- _Exercise instructions_: Nothing should be left out when you copy the entries below.

--------------------------------------------------

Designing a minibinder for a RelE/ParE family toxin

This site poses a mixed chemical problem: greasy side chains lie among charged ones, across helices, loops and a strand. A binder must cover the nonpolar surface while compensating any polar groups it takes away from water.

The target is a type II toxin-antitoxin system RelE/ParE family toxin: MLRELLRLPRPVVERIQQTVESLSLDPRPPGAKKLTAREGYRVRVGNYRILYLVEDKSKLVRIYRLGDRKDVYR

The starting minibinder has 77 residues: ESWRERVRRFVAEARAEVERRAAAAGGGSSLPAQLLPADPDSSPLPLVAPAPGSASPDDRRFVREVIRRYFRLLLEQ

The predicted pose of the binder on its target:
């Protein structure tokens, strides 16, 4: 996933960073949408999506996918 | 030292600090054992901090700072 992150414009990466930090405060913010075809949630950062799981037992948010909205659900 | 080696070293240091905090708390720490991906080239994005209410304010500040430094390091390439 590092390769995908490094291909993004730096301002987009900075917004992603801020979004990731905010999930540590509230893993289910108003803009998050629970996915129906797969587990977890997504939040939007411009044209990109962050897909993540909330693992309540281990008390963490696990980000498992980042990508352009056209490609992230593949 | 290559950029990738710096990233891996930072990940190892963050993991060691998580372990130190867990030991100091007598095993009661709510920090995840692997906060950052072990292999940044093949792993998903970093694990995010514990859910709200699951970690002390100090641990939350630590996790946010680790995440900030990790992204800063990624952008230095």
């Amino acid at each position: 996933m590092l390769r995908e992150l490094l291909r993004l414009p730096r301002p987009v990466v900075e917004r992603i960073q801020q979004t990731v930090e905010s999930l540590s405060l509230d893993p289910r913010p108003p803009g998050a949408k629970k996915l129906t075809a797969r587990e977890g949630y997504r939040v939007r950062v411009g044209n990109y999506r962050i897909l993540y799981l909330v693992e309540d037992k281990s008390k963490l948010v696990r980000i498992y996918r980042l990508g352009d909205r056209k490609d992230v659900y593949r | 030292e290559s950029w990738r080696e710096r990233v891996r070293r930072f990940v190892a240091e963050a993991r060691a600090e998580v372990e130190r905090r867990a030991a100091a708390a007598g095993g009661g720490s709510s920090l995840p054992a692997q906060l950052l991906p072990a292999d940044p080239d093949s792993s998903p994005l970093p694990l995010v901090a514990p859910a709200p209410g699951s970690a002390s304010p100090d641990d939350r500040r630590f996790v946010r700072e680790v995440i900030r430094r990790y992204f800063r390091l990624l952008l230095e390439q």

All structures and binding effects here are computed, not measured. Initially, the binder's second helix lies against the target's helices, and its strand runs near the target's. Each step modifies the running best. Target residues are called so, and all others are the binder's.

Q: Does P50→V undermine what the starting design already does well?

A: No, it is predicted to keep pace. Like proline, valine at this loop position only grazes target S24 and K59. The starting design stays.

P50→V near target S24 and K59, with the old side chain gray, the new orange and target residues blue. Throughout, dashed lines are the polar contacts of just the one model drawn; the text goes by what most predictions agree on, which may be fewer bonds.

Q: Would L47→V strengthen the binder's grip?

--------------------------------------------------

- _Response_:
Designing a minibinder for a RelE/ParE family toxin

This site poses a mixed chemical problem: greasy side chains lie among charged ones, across helices, loops and a strand. A binder must cover the nonpolar surface while compensating any polar groups it takes away from water.

The target is a type II toxin-antitoxin system RelE/ParE family toxin: MLRELLRLPRPVVERIQQTVESLSLDPRPPGAKKLTAREGYRVRVGNYRILYLVEDKSKLVRIYRLGDRKDVYR

The starting minibinder has 77 residues: ESWRERVRRFVAEARAEVERRAAAAGGGSSLPAQLLPADPDSSPLPLVAPAPGSASPDDRRFVREVIRRYFRLLLEQ

The predicted pose of the binder on its target:
């Protein structure tokens, strides 16, 4: 996933960073949408999506996918 | 030292600090054992901090700072 992150414009990466930090405060913010075809949630950062799981037992948010909205659900 | 080696070293240091905090708390720490991906080239994005209410304010500040430094390091390439 590092390769995908490094291909993004730096301002987009900075917004992603801020979004990731905010999930540590509230893993289910108003803009998050629970996915129906797969587990977890997504939040939007411009044209990109962050897909993540909330693992309540281990008390963490696990980000498992980042990508352009056209490609992230593949 | 290559950029990738710096990233891996930072990940190892963050993991060691998580372990130190867990030991100091007598095993009661709510920090995840692997906060950052072990292999940044093949792993998903970093694990995010514990859910709200699951970690002390100090641990939350630590996790946010680790995440900030990790992204800063990624952008230095």
């Amino acid at each position: 996933m590092l390769r995908e992150l490094l291909r993004l414009p730096r301002p987009v990466v900075e917004r992603i960073q801020q979004t990731v930090e905010s999930l540590s405060l509230d893993p289910r913010p108003p803009g998050a949408k629970k996915l129906t075809a797969r587990e977890g949630y997504r939040v939007r950062v411009g044209n990109y999506r962050i897909l993540y799981l909330v693992e309540d037992k281990s008390k963490l948010v696990r980000i498992y996918r980042l990508g352009d909205r056209k490609d992230v659900y593949r | 030292e290559s950029w990738r080696e710096r990233v891996r070293r930072f990940v190892a240091e963050a993991r060691a600090e998580v372990e130190r905090r867990a030991a100091a708390a007598g095993g009661g720490s709510s920090l995840p054992a692997q906060l950052l991906p072990a292999d940044p080239d093949s792993s998903p994005l970093p694990l995010v901090a514990p859910a709200p209410g699951s970690a002390s304010p100090d641990d939350r500040r630590f996790v946010r700072e680790v995440i900030r430094r990790y992204f800063r390091l990624l952008l230095e390439q």

All structures and binding effects here are computed, not measured. Initially, the binder's second helix lies against the target's helices, and its strand runs near the target's. Each step modifies the running best. Target residues are called so, and all others are the binder's.

Q: Does P50→V undermine what the starting design already does well?

A: No, it is predicted to keep pace. Like proline, valine at this loop position only grazes target S24 and K59. The starting design stays.

P50→V near target S24 and K59, with the old side chain gray, the new orange and target residues blue. Throughout, dashed lines are the polar contacts of just the one model drawn; the text goes by what most predictions agree on, which may be fewer bonds.

Q: Would L47→V strengthen the binder's grip?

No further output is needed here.